## EXERCISE GOAL
Return the lines of the listing below exactly as they appear, beginning at the one with "T53L, with the" and stopping after the one with "This is the"; do not include pictures.

——

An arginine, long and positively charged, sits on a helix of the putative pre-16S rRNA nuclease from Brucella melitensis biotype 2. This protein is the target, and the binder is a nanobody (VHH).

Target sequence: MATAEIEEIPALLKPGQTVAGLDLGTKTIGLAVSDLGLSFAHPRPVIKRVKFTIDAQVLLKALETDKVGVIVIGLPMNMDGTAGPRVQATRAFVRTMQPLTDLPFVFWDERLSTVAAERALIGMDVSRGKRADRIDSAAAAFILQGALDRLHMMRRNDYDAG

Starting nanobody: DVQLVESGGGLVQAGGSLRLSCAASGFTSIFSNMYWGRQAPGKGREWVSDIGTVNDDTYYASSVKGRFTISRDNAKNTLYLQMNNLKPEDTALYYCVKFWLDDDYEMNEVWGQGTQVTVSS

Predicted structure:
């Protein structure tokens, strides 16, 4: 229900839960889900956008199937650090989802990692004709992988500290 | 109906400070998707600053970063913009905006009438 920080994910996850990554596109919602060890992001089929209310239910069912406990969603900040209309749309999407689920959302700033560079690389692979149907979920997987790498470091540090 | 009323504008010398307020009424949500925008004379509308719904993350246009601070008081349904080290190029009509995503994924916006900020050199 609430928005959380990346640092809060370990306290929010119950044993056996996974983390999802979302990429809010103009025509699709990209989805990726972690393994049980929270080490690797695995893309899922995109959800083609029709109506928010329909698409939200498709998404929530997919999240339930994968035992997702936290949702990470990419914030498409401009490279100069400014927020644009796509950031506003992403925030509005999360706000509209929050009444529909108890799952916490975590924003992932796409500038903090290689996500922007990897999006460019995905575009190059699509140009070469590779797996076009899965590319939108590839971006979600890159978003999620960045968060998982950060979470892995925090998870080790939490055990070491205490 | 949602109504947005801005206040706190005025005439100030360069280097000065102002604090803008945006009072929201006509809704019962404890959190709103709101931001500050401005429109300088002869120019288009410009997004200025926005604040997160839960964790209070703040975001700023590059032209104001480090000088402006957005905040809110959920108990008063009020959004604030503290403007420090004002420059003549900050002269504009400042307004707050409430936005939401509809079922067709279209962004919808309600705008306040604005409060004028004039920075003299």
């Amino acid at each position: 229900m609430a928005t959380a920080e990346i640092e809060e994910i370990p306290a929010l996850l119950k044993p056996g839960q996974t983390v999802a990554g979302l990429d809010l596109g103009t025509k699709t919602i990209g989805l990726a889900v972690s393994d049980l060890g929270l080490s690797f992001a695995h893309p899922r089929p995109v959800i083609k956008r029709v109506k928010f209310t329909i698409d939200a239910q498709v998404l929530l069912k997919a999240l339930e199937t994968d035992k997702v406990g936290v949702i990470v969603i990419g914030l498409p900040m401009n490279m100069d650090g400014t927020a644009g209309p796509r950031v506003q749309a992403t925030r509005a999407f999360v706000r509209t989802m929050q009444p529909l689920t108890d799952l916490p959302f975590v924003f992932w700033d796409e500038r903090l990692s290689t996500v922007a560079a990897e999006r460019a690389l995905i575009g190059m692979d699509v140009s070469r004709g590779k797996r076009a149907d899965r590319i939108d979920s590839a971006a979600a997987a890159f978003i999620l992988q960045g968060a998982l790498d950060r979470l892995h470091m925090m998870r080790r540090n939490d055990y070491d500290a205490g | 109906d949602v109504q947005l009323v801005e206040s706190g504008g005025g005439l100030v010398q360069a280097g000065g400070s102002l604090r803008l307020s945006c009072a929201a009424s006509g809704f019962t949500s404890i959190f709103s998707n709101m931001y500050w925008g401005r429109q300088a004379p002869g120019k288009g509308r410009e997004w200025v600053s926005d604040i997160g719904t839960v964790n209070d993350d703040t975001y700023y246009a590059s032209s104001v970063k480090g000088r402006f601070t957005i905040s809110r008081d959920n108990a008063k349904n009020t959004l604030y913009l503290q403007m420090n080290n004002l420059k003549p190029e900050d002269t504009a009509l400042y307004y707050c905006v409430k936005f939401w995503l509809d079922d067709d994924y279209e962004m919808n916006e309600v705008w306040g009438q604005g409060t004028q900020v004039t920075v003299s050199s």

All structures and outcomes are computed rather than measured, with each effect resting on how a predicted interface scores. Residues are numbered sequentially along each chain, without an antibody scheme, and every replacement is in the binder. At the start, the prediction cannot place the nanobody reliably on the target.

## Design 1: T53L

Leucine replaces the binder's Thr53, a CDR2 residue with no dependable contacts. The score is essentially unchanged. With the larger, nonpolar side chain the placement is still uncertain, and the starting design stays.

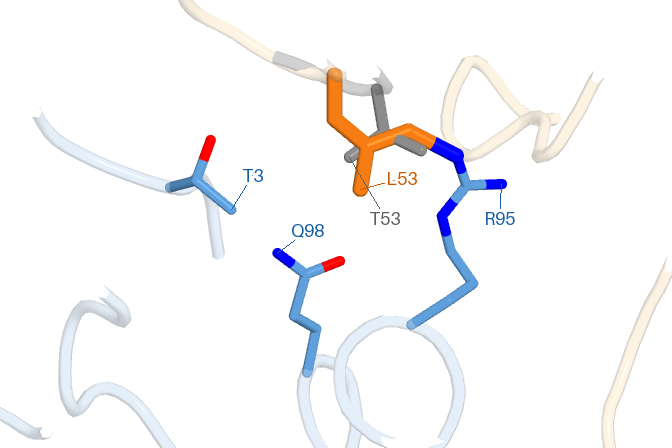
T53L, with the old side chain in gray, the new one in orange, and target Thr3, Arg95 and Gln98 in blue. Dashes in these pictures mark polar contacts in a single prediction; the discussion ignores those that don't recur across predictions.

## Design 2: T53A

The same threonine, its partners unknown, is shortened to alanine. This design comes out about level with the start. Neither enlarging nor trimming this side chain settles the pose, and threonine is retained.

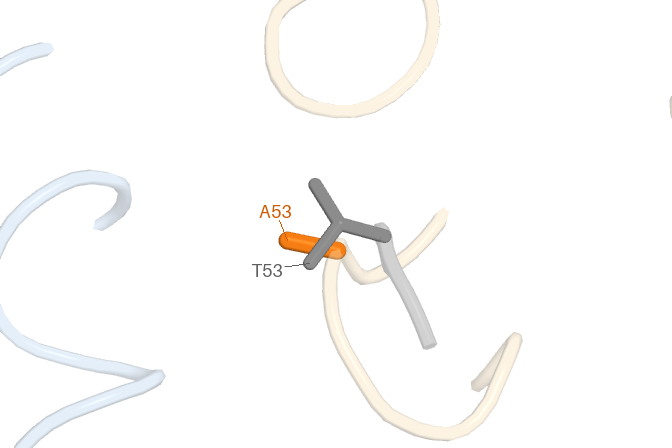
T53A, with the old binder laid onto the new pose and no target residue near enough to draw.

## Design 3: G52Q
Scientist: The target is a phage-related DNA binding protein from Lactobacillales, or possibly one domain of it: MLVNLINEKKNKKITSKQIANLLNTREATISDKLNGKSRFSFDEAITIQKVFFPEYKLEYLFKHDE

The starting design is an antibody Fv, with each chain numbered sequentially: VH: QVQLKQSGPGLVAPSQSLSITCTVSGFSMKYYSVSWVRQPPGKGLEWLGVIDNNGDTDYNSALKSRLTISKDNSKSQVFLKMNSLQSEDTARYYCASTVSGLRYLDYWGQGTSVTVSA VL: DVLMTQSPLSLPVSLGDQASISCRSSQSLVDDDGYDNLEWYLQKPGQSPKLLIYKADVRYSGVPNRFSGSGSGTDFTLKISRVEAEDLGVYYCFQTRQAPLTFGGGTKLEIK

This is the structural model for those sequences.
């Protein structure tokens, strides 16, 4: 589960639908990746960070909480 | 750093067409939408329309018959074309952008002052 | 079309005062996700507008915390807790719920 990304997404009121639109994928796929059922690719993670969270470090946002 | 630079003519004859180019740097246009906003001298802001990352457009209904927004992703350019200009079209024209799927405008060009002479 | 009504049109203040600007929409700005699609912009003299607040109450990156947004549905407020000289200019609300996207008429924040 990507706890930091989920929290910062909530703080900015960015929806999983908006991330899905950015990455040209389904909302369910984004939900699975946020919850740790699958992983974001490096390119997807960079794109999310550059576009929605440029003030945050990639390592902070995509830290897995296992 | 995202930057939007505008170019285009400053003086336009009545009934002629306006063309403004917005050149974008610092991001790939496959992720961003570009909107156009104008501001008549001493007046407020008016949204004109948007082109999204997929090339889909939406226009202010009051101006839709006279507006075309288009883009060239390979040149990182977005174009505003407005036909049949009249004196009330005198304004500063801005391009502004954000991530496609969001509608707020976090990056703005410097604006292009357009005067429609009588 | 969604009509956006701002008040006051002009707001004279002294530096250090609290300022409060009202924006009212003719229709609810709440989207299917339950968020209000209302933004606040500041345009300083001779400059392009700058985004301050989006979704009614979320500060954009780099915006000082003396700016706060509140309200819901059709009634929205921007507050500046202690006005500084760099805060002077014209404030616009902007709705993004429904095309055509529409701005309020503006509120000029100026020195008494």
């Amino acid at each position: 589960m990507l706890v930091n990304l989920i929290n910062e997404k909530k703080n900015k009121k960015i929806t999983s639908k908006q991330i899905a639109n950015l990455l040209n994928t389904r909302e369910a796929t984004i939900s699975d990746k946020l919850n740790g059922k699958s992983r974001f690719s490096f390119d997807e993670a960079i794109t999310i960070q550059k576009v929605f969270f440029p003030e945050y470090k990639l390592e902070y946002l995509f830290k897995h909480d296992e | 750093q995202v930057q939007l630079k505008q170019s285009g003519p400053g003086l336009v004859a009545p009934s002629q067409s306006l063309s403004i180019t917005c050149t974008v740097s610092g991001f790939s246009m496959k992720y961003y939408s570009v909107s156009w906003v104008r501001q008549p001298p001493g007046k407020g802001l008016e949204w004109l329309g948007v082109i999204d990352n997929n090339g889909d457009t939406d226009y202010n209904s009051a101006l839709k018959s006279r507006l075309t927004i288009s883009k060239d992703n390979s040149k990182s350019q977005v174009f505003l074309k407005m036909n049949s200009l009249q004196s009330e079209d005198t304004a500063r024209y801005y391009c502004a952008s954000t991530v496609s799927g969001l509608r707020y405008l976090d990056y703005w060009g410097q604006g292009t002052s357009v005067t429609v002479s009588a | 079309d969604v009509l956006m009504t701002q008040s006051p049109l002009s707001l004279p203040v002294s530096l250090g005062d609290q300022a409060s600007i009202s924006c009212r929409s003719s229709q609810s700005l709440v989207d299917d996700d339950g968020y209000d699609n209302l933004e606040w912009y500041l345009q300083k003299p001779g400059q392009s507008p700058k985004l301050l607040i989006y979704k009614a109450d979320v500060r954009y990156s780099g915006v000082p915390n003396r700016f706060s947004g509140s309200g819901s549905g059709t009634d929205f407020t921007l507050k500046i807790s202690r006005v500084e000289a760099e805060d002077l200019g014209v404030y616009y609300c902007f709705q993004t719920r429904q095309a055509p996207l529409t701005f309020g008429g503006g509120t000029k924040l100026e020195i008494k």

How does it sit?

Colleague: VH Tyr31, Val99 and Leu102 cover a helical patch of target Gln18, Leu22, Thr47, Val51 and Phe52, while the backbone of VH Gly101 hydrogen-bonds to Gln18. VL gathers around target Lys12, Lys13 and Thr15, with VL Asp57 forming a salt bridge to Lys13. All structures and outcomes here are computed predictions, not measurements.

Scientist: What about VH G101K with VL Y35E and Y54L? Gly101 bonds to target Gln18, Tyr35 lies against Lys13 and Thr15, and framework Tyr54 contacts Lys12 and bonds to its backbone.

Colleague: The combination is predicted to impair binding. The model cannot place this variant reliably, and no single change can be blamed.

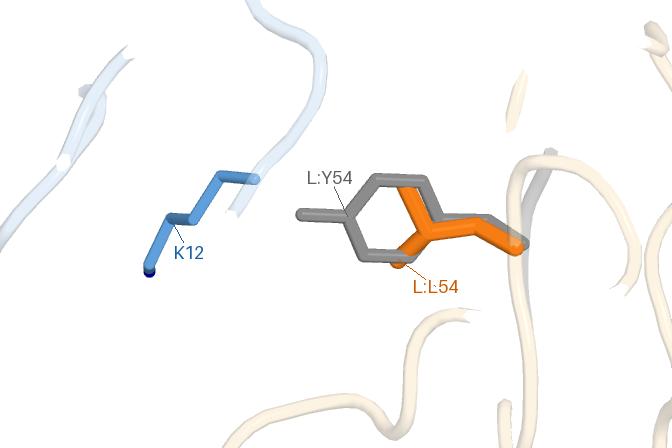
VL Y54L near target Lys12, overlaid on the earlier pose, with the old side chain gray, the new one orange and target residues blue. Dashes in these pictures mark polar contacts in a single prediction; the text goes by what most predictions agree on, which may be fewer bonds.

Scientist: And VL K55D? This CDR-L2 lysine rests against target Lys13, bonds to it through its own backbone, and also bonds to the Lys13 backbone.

——

## OUTPUT FOR THIS TASK
T53L, with the old side chain in gray, the new one in orange, and target Thr3, Arg95 and Gln98 in blue. Dashes in these pictures mark polar contacts in a single prediction; the discussion ignores those that don't recur across predictions.

## Design 2: T53A

The same threonine, its partners unknown, is shortened to alanine. This design comes out about level with the start. Neither enlarging nor trimming this side chain settles the pose, and threonine is retained.

T53A, with the old binder laid onto the new pose and no target residue near enough to draw.

## Design 3: G52Q
Scientist: The target is a phage-related DNA binding protein from Lactobacillales, or possibly one domain of it: MLVNLINEKKNKKITSKQIANLLNTREATISDKLNGKSRFSFDEAITIQKVFFPEYKLEYLFKHDE

The starting design is an antibody Fv, with each chain numbered sequentially: VH: QVQLKQSGPGLVAPSQSLSITCTVSGFSMKYYSVSWVRQPPGKGLEWLGVIDNNGDTDYNSALKSRLTISKDNSKSQVFLKMNSLQSEDTARYYCASTVSGLRYLDYWGQGTSVTVSA VL: DVLMTQSPLSLPVSLGDQASISCRSSQSLVDDDGYDNLEWYLQKPGQSPKLLIYKADVRYSGVPNRFSGSGSGTDFTLKISRVEAEDLGVYYCFQTRQAPLTFGGGTKLEIK

This is the structural model for those sequences.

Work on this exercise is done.